Thank you to everyone who clicked through, day after day and continued to believe in this blog long after it lost its mojo. Your encouragement, support and suggestions have been greatly appreciated. If you would like to keep up with my projects in the future, please email iminthecupcakemafia at gmail dot com and join the mailing list.


In the meantime, I hope you will consider supporting my new side project - raising money to fight leukemia with Memorial Sloan-Kettering Cancer Center. More information here.


Now, I will leave you with the words of the famous blogger T.S. Elliott

This is the way the blog ends
This is the way the blog ends
This is the way the blog ends
Not with a bang but a whimper.


Thanks for the memories. Remember, it's not over until the fat lady licks the wrapper.

Wednesday, April 23, 2008

On my Second Day of Brooklyncation

On my second day of Brooklyncation I rose late and after I finally showered, I dragged myself to the bakery across the street for a cappuccino and a double chocolate biscotti. Then I walked to the park (Prospect, natch) for some rest and relaxation in the shade. The park was full of mommies, nannies, lovers and losers. I watched a soccer coach lead a pee wee team through calisthenics. The sight alone of four-year olds doing jumping-jacks was worth the price of admission. The coach only made them do 10 - I fear this country will never be a contender in the World Cup. I laid prone on the grass reading a yellow paperback. A mother with androgynous blond twin babies settled next to them and cooed at them in Russian. I contemplated becoming a Green Card bride so that I need never return to work.

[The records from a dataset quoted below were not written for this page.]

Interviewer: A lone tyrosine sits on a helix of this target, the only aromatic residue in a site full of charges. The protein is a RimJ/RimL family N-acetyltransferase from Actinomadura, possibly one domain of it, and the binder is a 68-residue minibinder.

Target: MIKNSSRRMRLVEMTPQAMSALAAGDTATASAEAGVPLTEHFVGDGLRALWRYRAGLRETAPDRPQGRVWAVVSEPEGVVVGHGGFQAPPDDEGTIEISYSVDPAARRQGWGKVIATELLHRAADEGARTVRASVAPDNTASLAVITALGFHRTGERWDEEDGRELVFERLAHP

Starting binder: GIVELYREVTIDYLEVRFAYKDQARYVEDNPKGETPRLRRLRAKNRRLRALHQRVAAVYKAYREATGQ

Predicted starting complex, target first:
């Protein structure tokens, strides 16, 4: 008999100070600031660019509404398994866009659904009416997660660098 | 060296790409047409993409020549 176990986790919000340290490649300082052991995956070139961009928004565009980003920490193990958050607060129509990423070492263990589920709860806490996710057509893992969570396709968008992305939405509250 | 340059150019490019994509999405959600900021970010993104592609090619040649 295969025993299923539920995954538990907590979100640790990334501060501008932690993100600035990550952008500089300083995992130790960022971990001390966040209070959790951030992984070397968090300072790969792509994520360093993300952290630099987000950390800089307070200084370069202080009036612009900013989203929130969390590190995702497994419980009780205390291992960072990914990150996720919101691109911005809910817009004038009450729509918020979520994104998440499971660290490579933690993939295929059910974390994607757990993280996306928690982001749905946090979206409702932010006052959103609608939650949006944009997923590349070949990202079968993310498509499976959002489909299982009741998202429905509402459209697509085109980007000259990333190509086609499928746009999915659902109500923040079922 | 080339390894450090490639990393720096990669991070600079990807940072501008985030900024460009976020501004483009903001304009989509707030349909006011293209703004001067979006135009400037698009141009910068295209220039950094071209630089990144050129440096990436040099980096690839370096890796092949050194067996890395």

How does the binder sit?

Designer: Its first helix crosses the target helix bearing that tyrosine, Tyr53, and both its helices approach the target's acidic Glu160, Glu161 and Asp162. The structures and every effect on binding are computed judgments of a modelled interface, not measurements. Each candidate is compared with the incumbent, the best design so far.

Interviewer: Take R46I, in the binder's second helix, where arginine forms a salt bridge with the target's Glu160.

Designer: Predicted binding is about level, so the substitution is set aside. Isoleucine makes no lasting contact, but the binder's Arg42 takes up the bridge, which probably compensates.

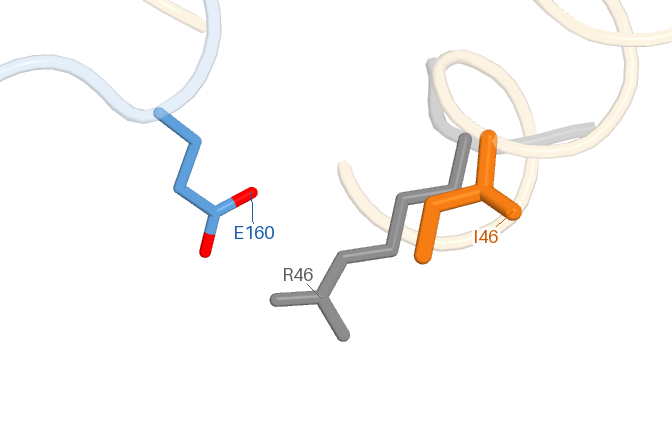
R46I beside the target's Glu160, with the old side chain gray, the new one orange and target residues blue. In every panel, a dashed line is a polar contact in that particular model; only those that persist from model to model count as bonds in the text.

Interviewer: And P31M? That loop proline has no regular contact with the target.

I walked to the library and returned some books, whereupon I incurred a five dollar fine. Next year, I'm claiming the Brooklyn Public Library as a dependent on my tax return. I went to the ladies room and encountered a "Marty For Life: End Term Limits" sticker. Outside my stall, two older black women discussed the dangers of "waiting until the last minute" and when I exited I noticed that one of them had undone her fly and was clutching paper towels.

I decided to take advantage of a weekday afternoon to go shopping at Target, thinking that the place couldn't possibly be as crazy as it is on weekends. However there were still enough foul-mouthed toddlers, teenage mother and dysfunctional families in every color of the rainbow to make it truly depressing. But I was able to get a shopping cart without punching anyone in the face; that was a big improvement.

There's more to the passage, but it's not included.